I'm peeling potatoes.”
“You
sound mad. Are you mad at me?”
“I'm
peeling potatoes. How could I be mad while I'm peeling potatoes?”
He turned around in the shaky wooden chair. “Alright, alright.
Tell me about your dream.”
“So I
was standing.”
“That's
good, I guess.” He was intent on his peeling.
“I
was standing, and the moon was out, and the sun was out, and on the
right it was nighttime and fresh and cold and all the stars were out.
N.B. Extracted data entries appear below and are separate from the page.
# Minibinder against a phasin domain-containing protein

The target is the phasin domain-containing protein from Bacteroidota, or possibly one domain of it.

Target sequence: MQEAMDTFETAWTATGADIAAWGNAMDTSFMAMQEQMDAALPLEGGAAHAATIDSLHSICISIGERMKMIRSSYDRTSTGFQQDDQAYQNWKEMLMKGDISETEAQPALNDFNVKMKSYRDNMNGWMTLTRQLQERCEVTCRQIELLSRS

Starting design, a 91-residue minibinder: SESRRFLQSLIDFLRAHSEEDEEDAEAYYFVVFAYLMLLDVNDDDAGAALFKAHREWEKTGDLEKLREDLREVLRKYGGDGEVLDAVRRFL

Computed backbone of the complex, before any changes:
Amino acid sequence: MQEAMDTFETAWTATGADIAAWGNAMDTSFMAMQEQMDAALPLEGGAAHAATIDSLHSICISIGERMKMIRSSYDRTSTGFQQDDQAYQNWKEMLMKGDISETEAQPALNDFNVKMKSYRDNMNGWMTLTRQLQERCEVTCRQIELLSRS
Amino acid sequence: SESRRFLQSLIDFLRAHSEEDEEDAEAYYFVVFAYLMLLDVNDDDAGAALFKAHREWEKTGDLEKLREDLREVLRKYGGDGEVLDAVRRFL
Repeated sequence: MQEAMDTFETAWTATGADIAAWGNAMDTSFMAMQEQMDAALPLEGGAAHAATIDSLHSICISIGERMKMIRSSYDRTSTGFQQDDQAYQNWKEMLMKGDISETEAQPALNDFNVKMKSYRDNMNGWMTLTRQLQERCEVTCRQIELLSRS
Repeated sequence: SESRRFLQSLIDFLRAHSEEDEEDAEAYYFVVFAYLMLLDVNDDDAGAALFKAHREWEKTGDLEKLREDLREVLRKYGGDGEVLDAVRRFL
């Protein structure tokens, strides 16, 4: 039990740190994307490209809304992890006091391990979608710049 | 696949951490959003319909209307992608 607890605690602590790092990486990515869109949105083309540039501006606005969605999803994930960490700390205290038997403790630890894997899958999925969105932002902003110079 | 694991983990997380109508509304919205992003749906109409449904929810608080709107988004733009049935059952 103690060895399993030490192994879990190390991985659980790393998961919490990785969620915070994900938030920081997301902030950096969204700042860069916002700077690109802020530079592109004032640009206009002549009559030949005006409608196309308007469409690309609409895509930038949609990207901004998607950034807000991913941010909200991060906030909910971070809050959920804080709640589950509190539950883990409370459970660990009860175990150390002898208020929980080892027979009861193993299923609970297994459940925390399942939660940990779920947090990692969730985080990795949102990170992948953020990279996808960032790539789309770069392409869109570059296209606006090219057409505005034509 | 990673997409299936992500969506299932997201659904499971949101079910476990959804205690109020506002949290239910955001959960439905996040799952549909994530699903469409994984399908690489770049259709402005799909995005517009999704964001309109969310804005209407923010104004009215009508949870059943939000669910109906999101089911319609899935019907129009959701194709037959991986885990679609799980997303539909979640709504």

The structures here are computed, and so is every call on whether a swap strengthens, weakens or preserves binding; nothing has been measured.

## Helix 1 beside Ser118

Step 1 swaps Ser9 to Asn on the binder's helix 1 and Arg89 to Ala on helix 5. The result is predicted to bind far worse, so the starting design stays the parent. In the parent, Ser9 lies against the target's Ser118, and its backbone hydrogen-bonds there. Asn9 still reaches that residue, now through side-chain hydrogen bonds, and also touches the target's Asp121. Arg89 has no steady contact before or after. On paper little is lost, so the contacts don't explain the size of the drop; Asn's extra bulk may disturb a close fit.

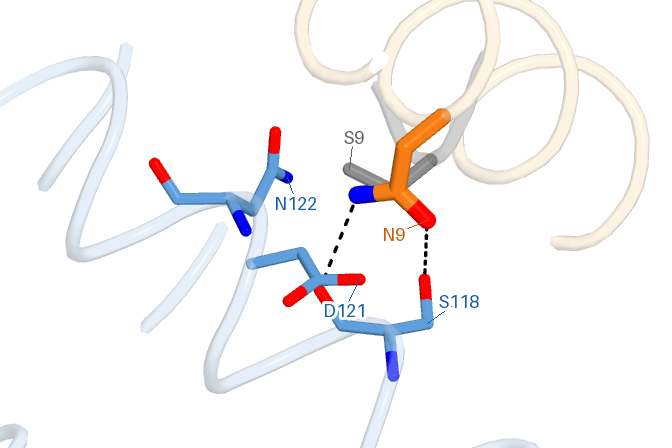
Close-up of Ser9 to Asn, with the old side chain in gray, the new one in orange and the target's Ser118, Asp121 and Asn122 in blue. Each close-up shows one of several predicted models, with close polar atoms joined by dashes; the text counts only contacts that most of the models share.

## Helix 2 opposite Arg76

And on the left side it was daytime and the sun was shining and it
was warm and blue.”
“Where
were you standing?”
“Right
in the middle. And there was a river.”
“Was
I there?” He had finished peeling and had turned the chair around
to face her. One of the legs was giving out, and he shifted a little
to lighten its load.
“Where?
In the river? No, silly, you weren't there.”
“Hang
on a second, the water's boiling.” He stood up and carried the
bowl of potatoes to the range. With a knife he skewered them one by
one, almost to the handle, because it was not a very big knife, and
pushed them off the blade into the water. Then he scraped the
peelings into the bin, along with the damp newspaper he had spread
out over the table to absorb the juice. The girl in the meantime had
finished polishing the mirror and began straightening out the bed.
When it was finished she sat down on the foot, and the bed being
across from the kitchen door she watched him bending over the bin,
swearing in Georgian, with his short legs and his dark hair.
When he
finished he gave the potatoes a quick look and sat down at the table.
His glass from yesterday was sitting there, a lowball, and a jug of
no-name California red next to it. He picked it up by the neck, very
carefully, and let a little stream out of the mouth, so slowly that
it didn't bubble or make a purple foam in the glass.
“So,”
he said, “there was a river. Do you want some wine?”
“The
river was underneath me. So on the right it was nighttime, and on
the left it was daytime, and below me there was this river. Exactly
below me, and it was flowing backward.”
“What
do you mean?”
“I
mean away from me. The water was coming toward me and then under me
and then passed me behind.”
“Oh.
What was above you?”
“Well,
so I looked up, and there was this cloud, a storm cloud, but not
black. It was silver, and gold. And it started raining coins on me.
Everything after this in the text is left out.